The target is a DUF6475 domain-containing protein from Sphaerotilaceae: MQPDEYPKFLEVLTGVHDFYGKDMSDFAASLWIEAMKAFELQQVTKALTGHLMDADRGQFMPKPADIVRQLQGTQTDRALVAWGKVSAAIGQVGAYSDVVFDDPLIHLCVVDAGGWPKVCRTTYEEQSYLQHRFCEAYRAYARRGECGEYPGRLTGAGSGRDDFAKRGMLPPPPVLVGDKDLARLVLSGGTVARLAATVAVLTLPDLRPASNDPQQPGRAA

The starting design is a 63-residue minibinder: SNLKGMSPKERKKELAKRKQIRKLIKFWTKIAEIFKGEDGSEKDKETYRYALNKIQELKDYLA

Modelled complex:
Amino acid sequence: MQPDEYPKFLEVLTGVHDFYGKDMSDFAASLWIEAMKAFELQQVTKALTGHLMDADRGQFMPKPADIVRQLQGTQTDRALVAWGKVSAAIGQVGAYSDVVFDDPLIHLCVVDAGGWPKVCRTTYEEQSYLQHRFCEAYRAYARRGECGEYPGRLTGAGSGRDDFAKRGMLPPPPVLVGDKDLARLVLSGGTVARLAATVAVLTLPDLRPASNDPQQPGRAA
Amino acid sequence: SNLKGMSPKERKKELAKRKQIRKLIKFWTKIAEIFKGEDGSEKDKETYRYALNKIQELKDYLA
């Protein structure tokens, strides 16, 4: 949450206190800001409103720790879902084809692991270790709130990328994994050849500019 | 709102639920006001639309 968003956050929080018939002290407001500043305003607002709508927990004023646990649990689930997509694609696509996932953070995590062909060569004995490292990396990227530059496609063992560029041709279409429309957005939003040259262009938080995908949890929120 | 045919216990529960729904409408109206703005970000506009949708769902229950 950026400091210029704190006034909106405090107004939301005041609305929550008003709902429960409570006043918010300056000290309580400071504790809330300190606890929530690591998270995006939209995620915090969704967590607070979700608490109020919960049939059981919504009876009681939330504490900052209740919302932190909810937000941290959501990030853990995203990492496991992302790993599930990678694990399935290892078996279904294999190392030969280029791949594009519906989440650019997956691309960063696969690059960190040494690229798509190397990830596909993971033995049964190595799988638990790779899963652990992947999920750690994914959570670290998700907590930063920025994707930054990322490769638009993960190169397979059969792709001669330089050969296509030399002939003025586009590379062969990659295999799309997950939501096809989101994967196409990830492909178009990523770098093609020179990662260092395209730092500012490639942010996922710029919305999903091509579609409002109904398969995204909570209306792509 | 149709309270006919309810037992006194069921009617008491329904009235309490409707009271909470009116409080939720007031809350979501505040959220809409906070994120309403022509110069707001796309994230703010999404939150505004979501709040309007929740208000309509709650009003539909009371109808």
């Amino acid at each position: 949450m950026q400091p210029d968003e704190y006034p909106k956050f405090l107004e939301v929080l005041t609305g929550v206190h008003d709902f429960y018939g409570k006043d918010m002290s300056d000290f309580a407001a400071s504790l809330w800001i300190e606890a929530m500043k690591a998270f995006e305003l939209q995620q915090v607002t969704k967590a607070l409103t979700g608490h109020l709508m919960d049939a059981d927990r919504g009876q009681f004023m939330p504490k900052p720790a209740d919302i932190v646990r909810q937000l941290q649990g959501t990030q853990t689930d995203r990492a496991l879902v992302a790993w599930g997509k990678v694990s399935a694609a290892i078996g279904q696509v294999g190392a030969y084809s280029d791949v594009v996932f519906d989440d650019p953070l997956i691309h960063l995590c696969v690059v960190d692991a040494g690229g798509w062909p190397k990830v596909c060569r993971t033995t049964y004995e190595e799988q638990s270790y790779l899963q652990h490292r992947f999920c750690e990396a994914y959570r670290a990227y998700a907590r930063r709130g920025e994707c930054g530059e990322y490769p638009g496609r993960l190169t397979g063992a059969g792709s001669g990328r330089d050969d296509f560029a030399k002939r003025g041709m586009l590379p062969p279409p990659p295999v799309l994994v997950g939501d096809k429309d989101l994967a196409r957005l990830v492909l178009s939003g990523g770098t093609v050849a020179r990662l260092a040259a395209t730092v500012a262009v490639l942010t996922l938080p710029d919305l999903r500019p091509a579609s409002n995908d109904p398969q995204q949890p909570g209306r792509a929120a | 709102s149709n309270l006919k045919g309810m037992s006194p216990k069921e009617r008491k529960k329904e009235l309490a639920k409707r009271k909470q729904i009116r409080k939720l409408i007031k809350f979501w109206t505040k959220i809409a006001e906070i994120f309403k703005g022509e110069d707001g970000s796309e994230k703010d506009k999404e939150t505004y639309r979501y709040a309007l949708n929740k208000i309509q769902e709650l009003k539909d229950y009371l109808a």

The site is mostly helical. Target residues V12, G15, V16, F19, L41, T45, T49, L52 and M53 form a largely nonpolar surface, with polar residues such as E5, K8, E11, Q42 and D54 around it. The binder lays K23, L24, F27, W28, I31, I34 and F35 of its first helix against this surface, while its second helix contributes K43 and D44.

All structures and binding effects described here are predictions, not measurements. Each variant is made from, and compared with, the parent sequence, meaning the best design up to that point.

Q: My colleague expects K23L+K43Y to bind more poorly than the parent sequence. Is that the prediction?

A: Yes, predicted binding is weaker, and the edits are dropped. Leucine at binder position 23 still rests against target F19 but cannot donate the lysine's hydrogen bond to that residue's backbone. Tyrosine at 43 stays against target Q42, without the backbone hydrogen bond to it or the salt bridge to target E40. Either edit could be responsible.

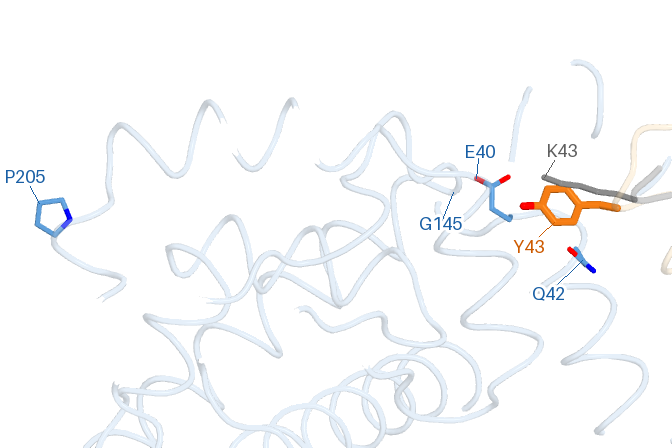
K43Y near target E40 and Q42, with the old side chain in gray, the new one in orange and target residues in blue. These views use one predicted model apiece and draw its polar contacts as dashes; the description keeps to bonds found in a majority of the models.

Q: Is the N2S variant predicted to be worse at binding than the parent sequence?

.....

_EXERCISE_
What is needed is an exact copy of every entry, with the pictures removed.

_OUTPUT_
The target is a DUF6475 domain-containing protein from Sphaerotilaceae: MQPDEYPKFLEVLTGVHDFYGKDMSDFAASLWIEAMKAFELQQVTKALTGHLMDADRGQFMPKPADIVRQLQGTQTDRALVAWGKVSAAIGQVGAYSDVVFDDPLIHLCVVDAGGWPKVCRTTYEEQSYLQHRFCEAYRAYARRGECGEYPGRLTGAGSGRDDFAKRGMLPPPPVLVGDKDLARLVLSGGTVARLAATVAVLTLPDLRPASNDPQQPGRAA

The starting design is a 63-residue minibinder: SNLKGMSPKERKKELAKRKQIRKLIKFWTKIAEIFKGEDGSEKDKETYRYALNKIQELKDYLA

Modelled complex:
Amino acid sequence: MQPDEYPKFLEVLTGVHDFYGKDMSDFAASLWIEAMKAFELQQVTKALTGHLMDADRGQFMPKPADIVRQLQGTQTDRALVAWGKVSAAIGQVGAYSDVVFDDPLIHLCVVDAGGWPKVCRTTYEEQSYLQHRFCEAYRAYARRGECGEYPGRLTGAGSGRDDFAKRGMLPPPPVLVGDKDLARLVLSGGTVARLAATVAVLTLPDLRPASNDPQQPGRAA
Amino acid sequence: SNLKGMSPKERKKELAKRKQIRKLIKFWTKIAEIFKGEDGSEKDKETYRYALNKIQELKDYLA
């Protein structure tokens, strides 16, 4: 949450206190800001409103720790879902084809692991270790709130990328994994050849500019 | 709102639920006001639309 968003956050929080018939002290407001500043305003607002709508927990004023646990649990689930997509694609696509996932953070995590062909060569004995490292990396990227530059496609063992560029041709279409429309957005939003040259262009938080995908949890929120 | 045919216990529960729904409408109206703005970000506009949708769902229950 950026400091210029704190006034909106405090107004939301005041609305929550008003709902429960409570006043918010300056000290309580400071504790809330300190606890929530690591998270995006939209995620915090969704967590607070979700608490109020919960049939059981919504009876009681939330504490900052209740919302932190909810937000941290959501990030853990995203990492496991992302790993599930990678694990399935290892078996279904294999190392030969280029791949594009519906989440650019997956691309960063696969690059960190040494690229798509190397990830596909993971033995049964190595799988638990790779899963652990992947999920750690994914959570670290998700907590930063920025994707930054990322490769638009993960190169397979059969792709001669330089050969296509030399002939003025586009590379062969990659295999799309997950939501096809989101994967196409990830492909178009990523770098093609020179990662260092395209730092500012490639942010996922710029919305999903091509579609409002109904398969995204909570209306792509 | 149709309270006919309810037992006194069921009617008491329904009235309490409707009271909470009116409080939720007031809350979501505040959220809409906070994120309403022509110069707001796309994230703010999404939150505004979501709040309007929740208000309509709650009003539909009371109808």
């Amino acid at each position: 949450m950026q400091p210029d968003e704190y006034p909106k956050f405090l107004e939301v929080l005041t609305g929550v206190h008003d709902f429960y018939g409570k006043d918010m002290s300056d000290f309580a407001a400071s504790l809330w800001i300190e606890a929530m500043k690591a998270f995006e305003l939209q995620q915090v607002t969704k967590a607070l409103t979700g608490h109020l709508m919960d049939a059981d927990r919504g009876q009681f004023m939330p504490k900052p720790a209740d919302i932190v646990r909810q937000l941290q649990g959501t990030q853990t689930d995203r990492a496991l879902v992302a790993w599930g997509k990678v694990s399935a694609a290892i078996g279904q696509v294999g190392a030969y084809s280029d791949v594009v996932f519906d989440d650019p953070l997956i691309h960063l995590c696969v690059v960190d692991a040494g690229g798509w062909p190397k990830v596909c060569r993971t033995t049964y004995e190595e799988q638990s270790y790779l899963q652990h490292r992947f999920c750690e990396a994914y959570r670290a990227y998700a907590r930063r709130g920025e994707c930054g530059e990322y490769p638009g496609r993960l190169t397979g063992a059969g792709s001669g990328r330089d050969d296509f560029a030399k002939r003025g041709m586009l590379p062969p279409p990659p295999v799309l994994v997950g939501d096809k429309d989101l994967a196409r957005l990830v492909l178009s939003g990523g770098t093609v050849a020179r990662l260092a040259a395209t730092v500012a262009v490639l942010t996922l938080p710029d919305l999903r500019p091509a579609s409002n995908d109904p398969q995204q949890p909570g209306r792509a929120a | 709102s149709n309270l006919k045919g309810m037992s006194p216990k069921e009617r008491k529960k329904e009235l309490a639920k409707r009271k909470q729904i009116r409080k939720l409408i007031k809350f979501w109206t505040k959220i809409a006001e906070i994120f309403k703005g022509e110069d707001g970000s796309e994230k703010d506009k999404e939150t505004y639309r979501y709040a309007l949708n929740k208000i309509q769902e709650l009003k539909d229950y009371l109808a």

The site is mostly helical. Target residues V12, G15, V16, F19, L41, T45, T49, L52 and M53 form a largely nonpolar surface, with polar residues such as E5, K8, E11, Q42 and D54 around it. The binder lays K23, L24, F27, W28, I31, I34 and F35 of its first helix against this surface, while its second helix contributes K43 and D44.

All structures and binding effects described here are predictions, not measurements. Each variant is made from, and compared with, the parent sequence, meaning the best design up to that point.

Q: My colleague expects K23L+K43Y to bind more poorly than the parent sequence. Is that the prediction?

A: Yes, predicted binding is weaker, and the edits are dropped. Leucine at binder position 23 still rests against target F19 but cannot donate the lysine's hydrogen bond to that residue's backbone. Tyrosine at 43 stays against target Q42, without the backbone hydrogen bond to it or the salt bridge to target E40. Either edit could be responsible.

K43Y near target E40 and Q42, with the old side chain in gray, the new one in orange and target residues in blue. These views use one predicted model apiece and draw its polar contacts as dashes; the description keeps to bonds found in a majority of the models.

Q: Is the N2S variant predicted to be worse at binding than the parent sequence?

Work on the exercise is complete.